Landry then messed up during a fight with lots of swords and shields. People kept shouting “Hold the line”. I was waiting for someone to say “Love is always on time” … but they didn’t. Oh well. It looked as if it might get a bit more interesting when he starting whipping himself, being rather upset after Luke Skywalker told him off. I mean interesting from the point of view of exploring medieval religious attitudes towards sin and punishment, not in an S&M sense! But from there we went on to a strange conference around Joan’s half-decayed corpse. I didn’t really need to see that.
This was mad enough, but, from what I gather, it’s about to get worse. Philip has sussed that Landry took the baby, having noticed that she’s gone missing from Joan’s corpse. He’s now going to order that all babies in the area be murdered, to ensure that Joan and Landry’s baby dies. I know this sort of thing happens in the Bible, but it didn’t happen in medieval France and I think it’s actually going way beyond the boundaries of good taste to include a storyline like that in something that’s supposed to be a historical drama, not a dystopian horror story. And then a load of devil-worshippers are going to turn up, which I don’t mind per se … but they’re going to murder people in Satanic rituals. Don’t ask me what’s happened to the Holy Grail: everyone seems to be too busy murdering each other to think about it.
WTF is going on with this? I know it doesn’t claim to be historically accurate, but the first series at least contained some sense, and actually made some very valid points. I’m vaguely hoping this one might show us something about the Cathars, but I don’t actually think it will, because Catharism was pretty much a spent force by this time. Mind you, given the extent of the historical accuracy so far, it wouldn’t surprise me if a load of Lutherans, Calvinists and Old Believers all turned up, never mind Cathars.
The previews are all full of people going on about “epic drama” and “complex characters”. Well, sorry, but I just can’t take it seriously! I suppose it isn’t any more bonkers than Vikings, and I’m still loving that and am sorry that the next series is going to be the last; but we don’t have that many historical sources for the Viking era, and a lot of what we do have is so mixed up with myth and legend that somehow it doesn’t seem such a problem for a TV series about that to make so much up. With medieval France, we’ve got the real history – and this very definitely isn’t it!

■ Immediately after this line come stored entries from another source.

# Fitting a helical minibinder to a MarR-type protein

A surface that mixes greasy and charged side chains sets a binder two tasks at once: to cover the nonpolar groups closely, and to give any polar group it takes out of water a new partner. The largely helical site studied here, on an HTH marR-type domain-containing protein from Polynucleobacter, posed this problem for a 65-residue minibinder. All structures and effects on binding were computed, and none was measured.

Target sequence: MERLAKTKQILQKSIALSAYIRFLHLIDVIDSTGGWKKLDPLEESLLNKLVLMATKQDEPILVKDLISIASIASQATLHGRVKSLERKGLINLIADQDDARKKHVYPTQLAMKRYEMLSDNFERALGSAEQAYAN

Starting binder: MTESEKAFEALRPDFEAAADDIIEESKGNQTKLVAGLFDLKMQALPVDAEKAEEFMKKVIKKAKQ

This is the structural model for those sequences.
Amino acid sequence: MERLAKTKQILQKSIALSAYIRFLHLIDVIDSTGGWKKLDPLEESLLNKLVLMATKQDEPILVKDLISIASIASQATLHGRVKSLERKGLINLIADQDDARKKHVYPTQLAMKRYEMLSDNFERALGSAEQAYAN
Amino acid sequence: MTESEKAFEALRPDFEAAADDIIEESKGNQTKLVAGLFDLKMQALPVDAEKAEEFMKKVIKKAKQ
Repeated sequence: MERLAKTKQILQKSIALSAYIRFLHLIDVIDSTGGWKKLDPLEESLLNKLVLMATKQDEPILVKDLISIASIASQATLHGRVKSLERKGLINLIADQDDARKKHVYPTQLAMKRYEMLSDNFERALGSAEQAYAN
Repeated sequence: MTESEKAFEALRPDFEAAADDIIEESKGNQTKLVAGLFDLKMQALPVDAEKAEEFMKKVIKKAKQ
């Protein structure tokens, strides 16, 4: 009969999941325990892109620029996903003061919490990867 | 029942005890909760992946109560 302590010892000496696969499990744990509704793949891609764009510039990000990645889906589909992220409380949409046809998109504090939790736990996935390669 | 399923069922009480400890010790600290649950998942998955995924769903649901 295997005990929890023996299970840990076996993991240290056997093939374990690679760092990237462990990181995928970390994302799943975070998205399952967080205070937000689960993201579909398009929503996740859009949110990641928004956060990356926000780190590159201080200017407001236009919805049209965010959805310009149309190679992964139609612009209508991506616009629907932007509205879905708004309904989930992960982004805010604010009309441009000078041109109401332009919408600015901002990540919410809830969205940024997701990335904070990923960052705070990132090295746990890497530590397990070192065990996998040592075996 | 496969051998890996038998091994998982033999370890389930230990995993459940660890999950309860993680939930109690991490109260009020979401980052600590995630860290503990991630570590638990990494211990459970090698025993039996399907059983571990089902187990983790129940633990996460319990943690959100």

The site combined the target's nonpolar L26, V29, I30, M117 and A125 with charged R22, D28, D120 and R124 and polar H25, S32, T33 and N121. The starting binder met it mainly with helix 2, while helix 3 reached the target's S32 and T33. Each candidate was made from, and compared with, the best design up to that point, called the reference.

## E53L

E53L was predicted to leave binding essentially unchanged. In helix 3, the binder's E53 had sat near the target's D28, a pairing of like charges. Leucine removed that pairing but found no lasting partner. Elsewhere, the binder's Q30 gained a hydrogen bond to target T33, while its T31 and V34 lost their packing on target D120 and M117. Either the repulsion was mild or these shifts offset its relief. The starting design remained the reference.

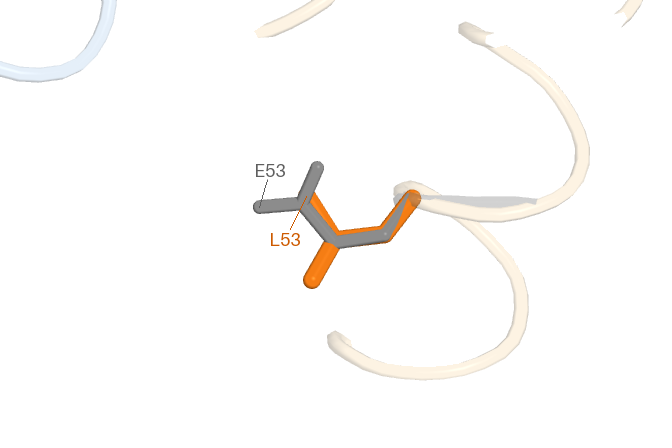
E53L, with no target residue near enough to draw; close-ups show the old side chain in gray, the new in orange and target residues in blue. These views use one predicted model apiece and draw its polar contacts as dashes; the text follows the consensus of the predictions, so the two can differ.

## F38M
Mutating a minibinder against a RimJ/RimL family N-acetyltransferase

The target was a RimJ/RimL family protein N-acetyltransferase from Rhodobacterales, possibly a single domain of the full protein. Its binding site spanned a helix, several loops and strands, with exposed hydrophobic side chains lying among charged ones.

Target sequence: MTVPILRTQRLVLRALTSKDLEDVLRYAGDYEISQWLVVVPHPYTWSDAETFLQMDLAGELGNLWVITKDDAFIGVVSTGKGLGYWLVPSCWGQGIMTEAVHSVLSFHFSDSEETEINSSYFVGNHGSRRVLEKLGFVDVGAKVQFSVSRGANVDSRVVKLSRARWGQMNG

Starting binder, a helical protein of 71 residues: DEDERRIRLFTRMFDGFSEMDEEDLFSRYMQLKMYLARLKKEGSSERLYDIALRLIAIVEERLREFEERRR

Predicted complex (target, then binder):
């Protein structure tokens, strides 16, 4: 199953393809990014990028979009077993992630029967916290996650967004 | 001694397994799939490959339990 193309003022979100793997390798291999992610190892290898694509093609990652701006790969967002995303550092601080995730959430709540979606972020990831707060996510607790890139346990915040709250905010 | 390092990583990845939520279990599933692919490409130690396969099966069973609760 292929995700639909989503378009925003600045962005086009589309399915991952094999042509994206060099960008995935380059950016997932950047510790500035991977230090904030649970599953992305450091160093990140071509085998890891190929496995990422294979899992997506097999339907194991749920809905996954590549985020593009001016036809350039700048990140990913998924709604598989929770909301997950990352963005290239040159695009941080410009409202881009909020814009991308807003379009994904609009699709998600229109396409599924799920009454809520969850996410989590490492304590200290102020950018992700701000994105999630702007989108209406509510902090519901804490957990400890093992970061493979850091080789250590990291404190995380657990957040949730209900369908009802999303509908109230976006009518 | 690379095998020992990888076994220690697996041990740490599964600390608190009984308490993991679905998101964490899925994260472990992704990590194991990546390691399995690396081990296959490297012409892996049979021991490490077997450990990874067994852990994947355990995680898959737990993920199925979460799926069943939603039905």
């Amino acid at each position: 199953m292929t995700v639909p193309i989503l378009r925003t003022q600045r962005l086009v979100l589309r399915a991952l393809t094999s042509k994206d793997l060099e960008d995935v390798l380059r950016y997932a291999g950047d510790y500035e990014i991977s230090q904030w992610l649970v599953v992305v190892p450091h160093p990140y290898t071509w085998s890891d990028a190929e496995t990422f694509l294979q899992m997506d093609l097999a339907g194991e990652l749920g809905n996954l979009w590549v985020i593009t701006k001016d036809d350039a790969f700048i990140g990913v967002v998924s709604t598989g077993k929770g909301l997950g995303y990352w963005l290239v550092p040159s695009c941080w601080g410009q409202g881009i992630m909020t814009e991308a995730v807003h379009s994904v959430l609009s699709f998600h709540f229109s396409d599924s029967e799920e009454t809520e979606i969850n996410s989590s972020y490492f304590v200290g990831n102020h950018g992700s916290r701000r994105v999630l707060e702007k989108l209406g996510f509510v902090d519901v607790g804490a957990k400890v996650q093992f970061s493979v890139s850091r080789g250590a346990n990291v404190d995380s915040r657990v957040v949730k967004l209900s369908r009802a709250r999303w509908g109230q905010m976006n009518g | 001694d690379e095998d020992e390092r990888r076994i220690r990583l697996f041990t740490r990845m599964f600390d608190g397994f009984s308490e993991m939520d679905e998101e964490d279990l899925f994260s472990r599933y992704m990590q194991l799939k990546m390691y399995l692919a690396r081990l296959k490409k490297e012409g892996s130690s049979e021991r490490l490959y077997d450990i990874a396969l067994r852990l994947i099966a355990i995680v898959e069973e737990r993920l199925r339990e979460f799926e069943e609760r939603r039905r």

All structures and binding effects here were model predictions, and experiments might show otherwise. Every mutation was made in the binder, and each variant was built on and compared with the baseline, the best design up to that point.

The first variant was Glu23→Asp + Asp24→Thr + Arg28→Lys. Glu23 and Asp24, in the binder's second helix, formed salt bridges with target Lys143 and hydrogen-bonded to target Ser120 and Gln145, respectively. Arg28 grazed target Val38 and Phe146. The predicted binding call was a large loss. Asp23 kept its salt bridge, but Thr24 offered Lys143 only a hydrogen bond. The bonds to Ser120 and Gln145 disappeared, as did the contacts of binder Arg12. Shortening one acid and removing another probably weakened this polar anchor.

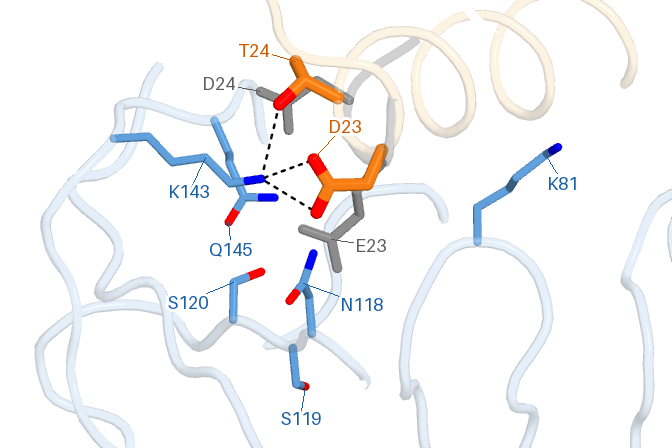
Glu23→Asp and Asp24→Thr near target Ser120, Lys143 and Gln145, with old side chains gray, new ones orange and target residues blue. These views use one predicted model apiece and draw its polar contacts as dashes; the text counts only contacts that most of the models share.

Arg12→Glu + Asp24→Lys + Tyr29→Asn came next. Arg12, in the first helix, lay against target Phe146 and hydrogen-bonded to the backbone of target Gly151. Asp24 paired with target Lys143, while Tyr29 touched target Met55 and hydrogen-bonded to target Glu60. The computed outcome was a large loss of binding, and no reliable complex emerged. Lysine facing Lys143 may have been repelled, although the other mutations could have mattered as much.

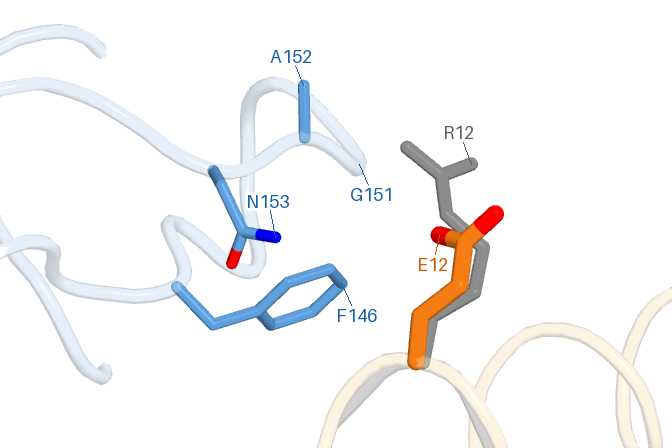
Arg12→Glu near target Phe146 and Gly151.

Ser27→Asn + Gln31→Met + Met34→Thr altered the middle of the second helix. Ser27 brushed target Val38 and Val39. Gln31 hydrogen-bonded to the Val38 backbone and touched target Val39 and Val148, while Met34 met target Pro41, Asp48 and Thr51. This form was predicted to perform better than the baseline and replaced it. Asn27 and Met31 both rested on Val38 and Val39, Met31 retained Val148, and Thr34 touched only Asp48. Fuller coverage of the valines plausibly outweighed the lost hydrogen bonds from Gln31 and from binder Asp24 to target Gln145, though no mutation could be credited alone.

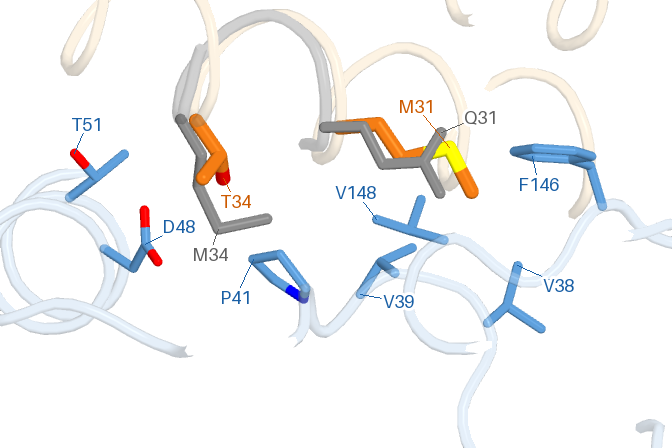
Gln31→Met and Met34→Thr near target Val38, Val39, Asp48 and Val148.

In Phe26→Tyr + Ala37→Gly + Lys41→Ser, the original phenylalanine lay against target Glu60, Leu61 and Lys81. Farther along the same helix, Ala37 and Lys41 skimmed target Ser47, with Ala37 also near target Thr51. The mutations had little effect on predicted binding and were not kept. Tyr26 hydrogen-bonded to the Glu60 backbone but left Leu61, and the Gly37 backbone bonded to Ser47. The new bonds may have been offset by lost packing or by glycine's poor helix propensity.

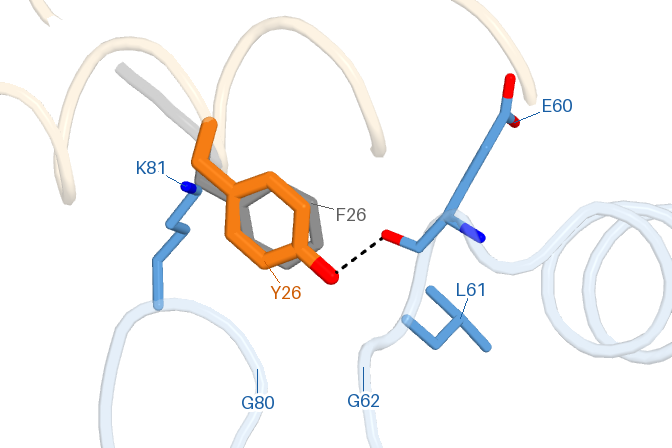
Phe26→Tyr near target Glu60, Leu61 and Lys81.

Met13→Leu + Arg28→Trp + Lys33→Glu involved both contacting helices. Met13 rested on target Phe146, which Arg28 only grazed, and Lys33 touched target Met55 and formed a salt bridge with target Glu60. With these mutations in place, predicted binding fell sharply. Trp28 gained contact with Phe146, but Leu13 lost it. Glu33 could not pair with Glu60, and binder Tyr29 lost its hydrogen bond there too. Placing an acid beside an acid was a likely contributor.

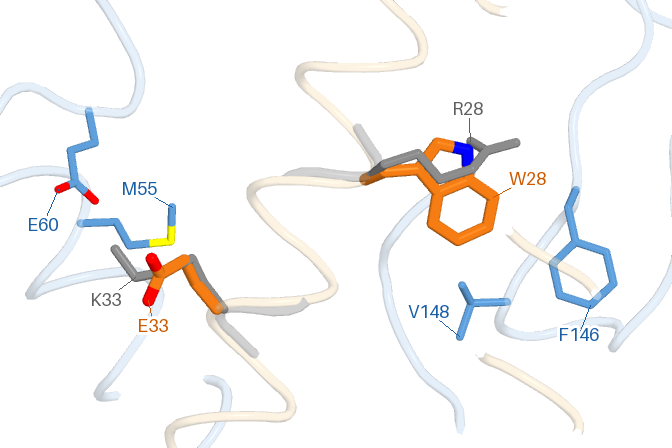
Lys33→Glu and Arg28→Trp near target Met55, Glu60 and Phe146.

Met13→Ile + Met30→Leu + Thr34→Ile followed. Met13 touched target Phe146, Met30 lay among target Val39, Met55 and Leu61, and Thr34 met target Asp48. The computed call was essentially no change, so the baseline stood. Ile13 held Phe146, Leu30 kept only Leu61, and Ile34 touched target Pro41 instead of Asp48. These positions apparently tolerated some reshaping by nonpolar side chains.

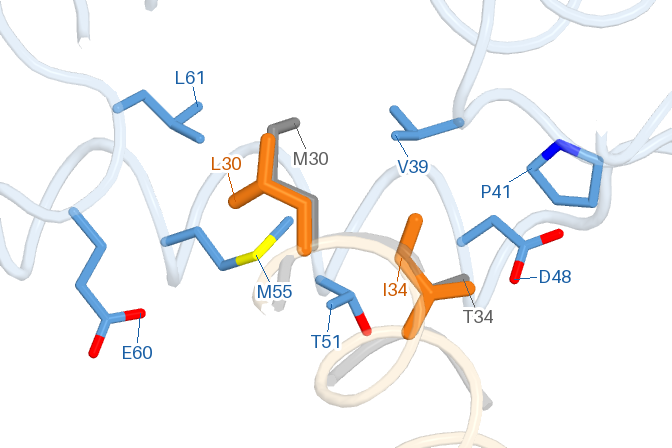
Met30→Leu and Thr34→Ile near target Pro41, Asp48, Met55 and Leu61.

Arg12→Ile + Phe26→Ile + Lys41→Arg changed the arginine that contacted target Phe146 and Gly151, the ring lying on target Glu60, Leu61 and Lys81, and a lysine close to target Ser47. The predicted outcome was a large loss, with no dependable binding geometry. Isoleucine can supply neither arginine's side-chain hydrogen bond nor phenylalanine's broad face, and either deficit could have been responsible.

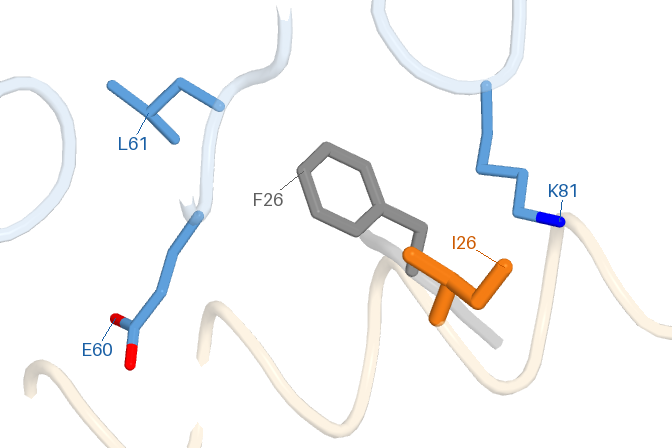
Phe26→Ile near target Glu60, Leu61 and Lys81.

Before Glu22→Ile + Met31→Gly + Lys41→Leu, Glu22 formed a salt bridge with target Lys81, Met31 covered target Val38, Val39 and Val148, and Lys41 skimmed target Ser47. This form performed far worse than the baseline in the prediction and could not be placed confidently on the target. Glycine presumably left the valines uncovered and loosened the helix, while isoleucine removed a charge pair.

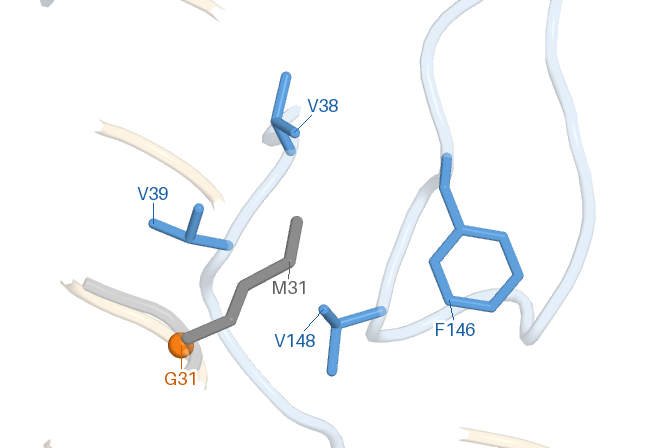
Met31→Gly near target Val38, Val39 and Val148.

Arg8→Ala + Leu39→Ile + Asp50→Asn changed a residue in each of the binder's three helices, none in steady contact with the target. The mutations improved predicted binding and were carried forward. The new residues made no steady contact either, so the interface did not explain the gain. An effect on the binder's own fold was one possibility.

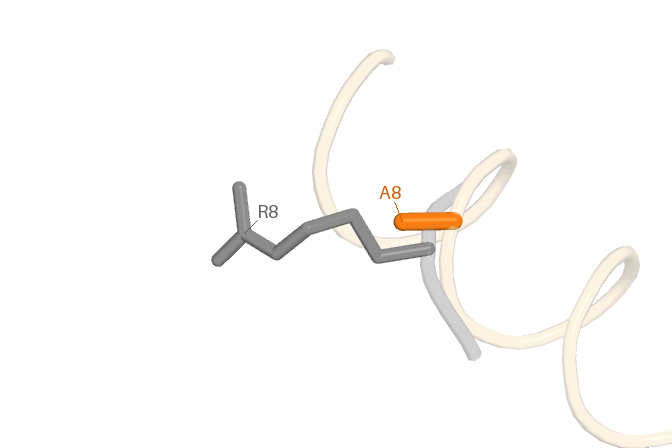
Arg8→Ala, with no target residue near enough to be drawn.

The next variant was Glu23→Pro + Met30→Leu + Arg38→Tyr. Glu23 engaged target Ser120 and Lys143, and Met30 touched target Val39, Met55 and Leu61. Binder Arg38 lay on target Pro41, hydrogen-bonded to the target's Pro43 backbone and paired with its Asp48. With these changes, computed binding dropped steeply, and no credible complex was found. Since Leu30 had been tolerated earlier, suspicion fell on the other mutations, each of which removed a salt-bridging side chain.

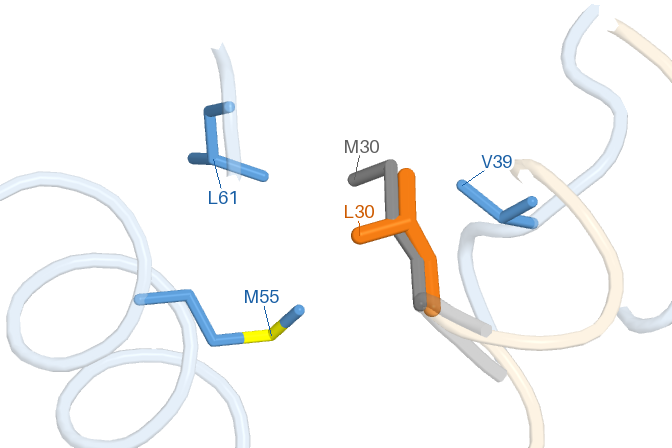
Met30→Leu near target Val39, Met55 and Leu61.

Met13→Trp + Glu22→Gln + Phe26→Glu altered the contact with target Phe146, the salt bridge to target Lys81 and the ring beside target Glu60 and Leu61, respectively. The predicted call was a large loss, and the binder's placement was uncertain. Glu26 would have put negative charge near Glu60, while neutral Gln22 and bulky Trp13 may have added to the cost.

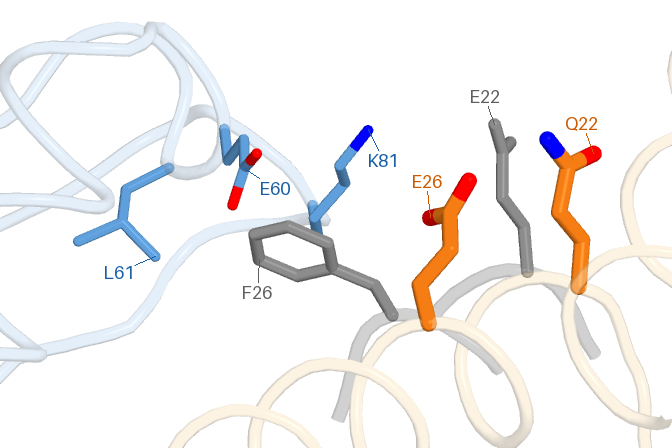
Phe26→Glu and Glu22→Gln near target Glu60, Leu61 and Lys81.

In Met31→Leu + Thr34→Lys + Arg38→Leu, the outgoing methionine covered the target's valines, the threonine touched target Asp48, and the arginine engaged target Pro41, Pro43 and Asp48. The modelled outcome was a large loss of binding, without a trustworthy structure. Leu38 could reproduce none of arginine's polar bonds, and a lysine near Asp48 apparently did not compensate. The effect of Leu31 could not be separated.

On the other hand … maybe this is going to appeal to the sort of audience who wouldn’t watch a more traditional period drama series? Is that a good thing, if it’s getting more people into history? You could possibly argue that, but I think there’s a danger of ending up with a blurring of the lines between something like Game of Thrones, which is pure fiction/fantasy, and real history, and I think that’s pretty worrying. This is entertaining, in a way, but I’m not really comfortable seeing the lives of real historical characters – kings, queens, popes, advisors, et al – distorted as much as this. If you want to write pure fiction, maybe stick to purely fictitious characters?
Marks for being entertaining, though. The swords and shields fight was quite dramatic. Even if they didn’t seem to know the rest of the words to the Toto song.